The LNA, commanded by Khalifa Haftar, launched its operation against Tripoli last week in order to rid it of terrorist and criminal gangs.
An eastern military source said a warplane belonging to the LNA had struck a military camp in an eastern Tripoli suburb.
In a separate strike the yard of a primary school was hit, a Reuters reporter at the scene said. An LNA official said the plane had targeted a camp of the forces loyal to Fayez al-Sarraj, head of the Government of National Accord (GNA).
Saleh also said the United Nations mission to Libya and Sarraj’s government had been controlled by armed groups and had failed to expel them from the capital, and promised Libya would hold long-delayed elections after the Tripoli operation ends.
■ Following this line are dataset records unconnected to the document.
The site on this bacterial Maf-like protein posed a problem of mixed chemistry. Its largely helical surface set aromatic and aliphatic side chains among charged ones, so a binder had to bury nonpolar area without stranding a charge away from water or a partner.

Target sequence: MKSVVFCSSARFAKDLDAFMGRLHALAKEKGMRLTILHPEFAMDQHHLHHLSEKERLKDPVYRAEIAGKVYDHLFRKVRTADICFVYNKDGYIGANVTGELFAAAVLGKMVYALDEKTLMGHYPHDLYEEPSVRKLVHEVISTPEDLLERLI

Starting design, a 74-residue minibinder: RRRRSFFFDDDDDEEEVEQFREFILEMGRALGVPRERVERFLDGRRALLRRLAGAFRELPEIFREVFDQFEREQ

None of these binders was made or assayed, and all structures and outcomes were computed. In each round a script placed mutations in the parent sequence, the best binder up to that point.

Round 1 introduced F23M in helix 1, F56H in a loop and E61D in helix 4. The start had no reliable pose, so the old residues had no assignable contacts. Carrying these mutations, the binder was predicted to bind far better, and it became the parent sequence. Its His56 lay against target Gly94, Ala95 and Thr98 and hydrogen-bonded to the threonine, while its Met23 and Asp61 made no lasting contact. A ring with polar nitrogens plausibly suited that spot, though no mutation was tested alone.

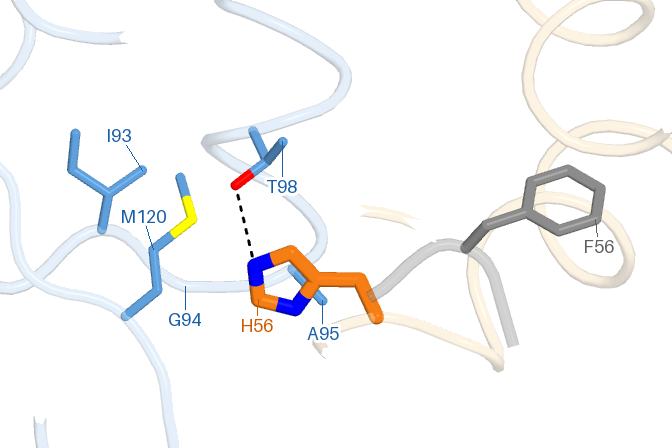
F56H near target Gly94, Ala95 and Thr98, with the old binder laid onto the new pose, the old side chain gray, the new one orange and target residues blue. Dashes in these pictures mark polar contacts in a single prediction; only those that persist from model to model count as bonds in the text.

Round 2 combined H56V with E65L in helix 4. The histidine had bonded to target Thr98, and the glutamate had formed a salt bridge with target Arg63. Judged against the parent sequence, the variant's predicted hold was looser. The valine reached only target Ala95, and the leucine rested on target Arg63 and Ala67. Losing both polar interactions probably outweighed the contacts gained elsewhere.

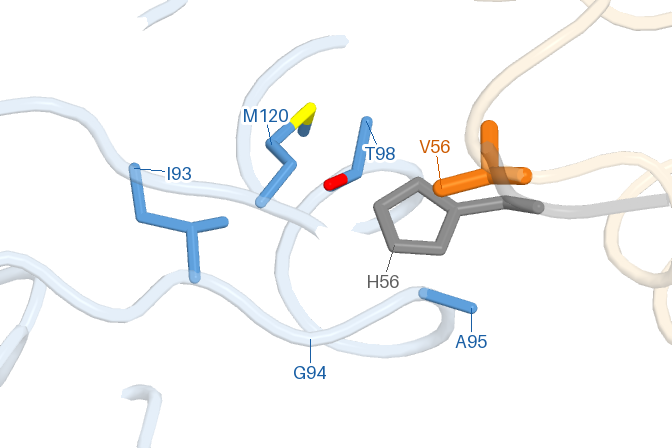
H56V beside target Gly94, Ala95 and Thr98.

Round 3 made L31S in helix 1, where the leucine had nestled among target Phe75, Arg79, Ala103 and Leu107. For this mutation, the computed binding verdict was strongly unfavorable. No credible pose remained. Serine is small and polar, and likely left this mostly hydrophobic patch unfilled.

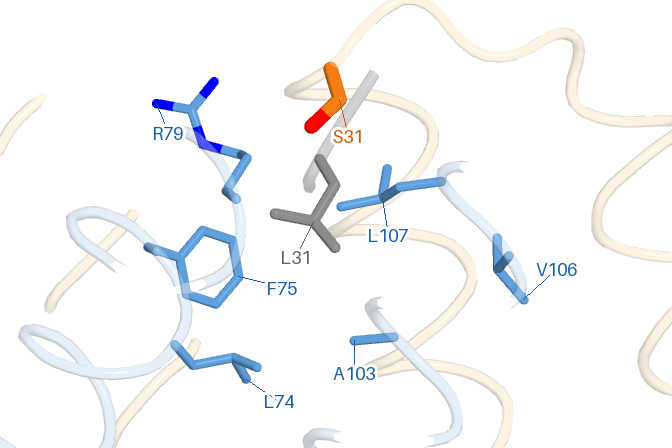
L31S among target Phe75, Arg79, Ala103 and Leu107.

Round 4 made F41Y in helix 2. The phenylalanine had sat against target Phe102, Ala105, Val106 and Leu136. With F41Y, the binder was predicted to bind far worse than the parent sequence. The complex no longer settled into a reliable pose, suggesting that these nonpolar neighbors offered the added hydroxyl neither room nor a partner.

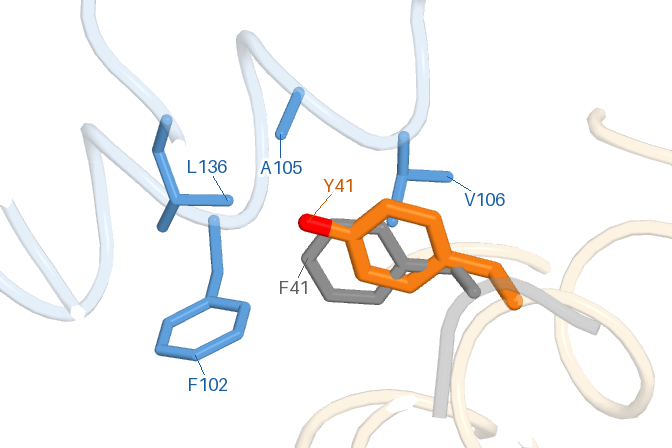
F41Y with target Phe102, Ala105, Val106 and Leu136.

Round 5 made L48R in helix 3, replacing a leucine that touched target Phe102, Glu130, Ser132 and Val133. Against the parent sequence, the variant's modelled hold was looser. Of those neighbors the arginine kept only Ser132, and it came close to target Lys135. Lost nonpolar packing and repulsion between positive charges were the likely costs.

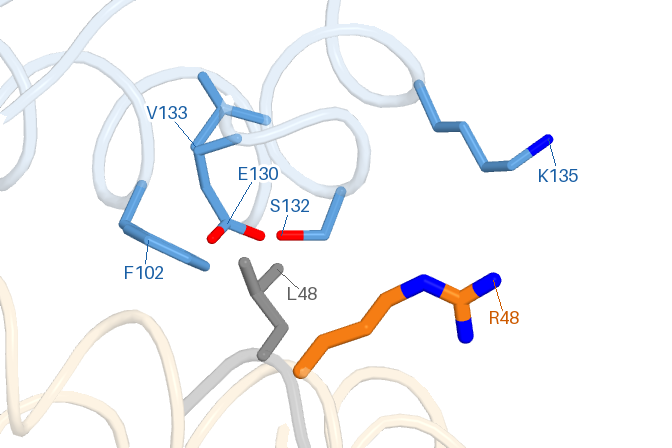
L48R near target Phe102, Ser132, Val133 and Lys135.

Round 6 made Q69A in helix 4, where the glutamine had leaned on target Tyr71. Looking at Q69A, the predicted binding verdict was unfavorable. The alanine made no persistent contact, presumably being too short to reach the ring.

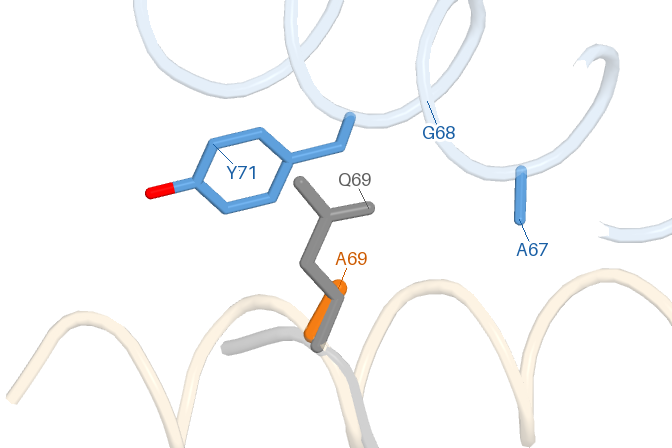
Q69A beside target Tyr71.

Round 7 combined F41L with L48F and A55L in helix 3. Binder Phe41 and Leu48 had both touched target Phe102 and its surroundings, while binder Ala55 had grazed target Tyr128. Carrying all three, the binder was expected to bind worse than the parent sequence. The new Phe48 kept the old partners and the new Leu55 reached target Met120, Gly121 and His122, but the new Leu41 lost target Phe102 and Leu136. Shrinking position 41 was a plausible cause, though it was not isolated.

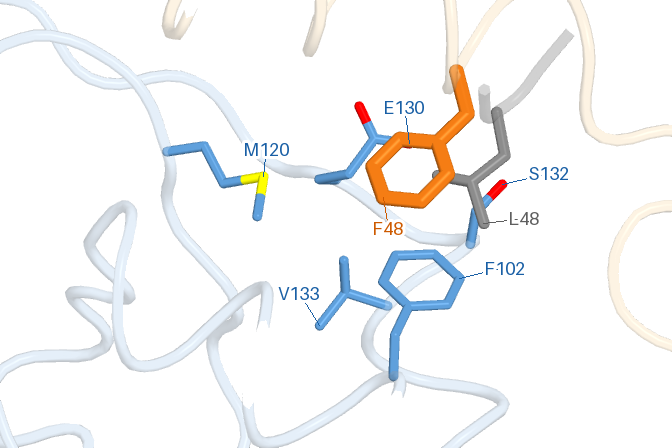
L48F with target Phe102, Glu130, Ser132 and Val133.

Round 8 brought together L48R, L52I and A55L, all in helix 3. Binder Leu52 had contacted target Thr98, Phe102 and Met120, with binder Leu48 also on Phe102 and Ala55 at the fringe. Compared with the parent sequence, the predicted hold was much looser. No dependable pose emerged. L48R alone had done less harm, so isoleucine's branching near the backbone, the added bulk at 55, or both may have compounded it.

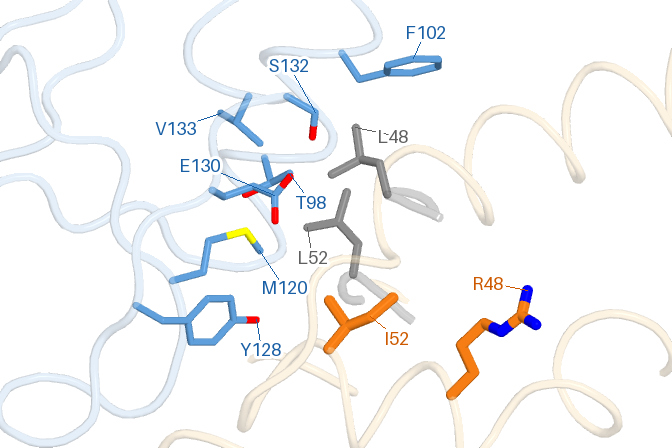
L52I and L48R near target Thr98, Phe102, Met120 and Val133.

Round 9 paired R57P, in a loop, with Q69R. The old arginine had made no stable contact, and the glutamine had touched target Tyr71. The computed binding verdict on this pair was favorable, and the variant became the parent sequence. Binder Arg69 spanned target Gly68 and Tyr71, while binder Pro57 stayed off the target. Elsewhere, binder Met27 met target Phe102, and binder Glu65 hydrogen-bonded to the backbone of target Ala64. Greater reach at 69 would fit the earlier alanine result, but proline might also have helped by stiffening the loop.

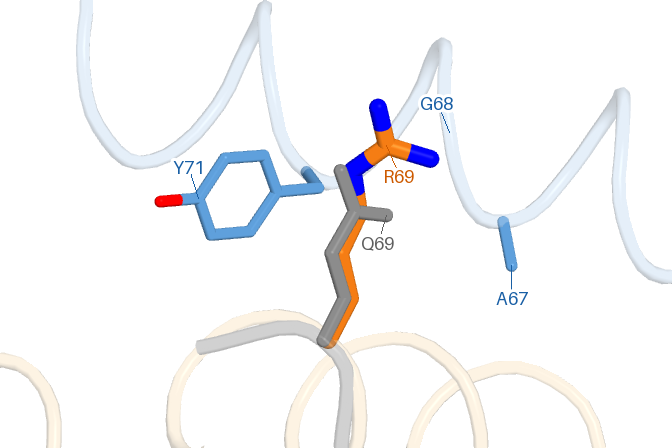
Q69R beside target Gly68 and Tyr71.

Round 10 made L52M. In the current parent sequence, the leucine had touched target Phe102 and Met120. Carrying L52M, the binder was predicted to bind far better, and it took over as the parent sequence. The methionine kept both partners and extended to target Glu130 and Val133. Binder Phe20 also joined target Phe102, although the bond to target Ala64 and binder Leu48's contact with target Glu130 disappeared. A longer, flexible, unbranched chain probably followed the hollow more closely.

The latest battle had by Friday killed 75 people, mainly fighters but including 17 civilians, and wounded another 323, according to UN tallies. Some 13,625 people have been forced out of their homes.
On Friday, LNA spokesman Ahmed al-Mismari revealed that ousted Sudanese President Omar al-Bashir and his associates had been supplying militias with arms and fighters.
In televised remarks, he said that two military planes took off from Khartoum on March 28 carrying insurgents, "weapons and ammunition" and landed in Tripoli's Mitiga air base.
The base is under the control of militias aligned with the GNA.
Mismari expressed support for the Sudanese military, which detained Bashir in a military coup and took power.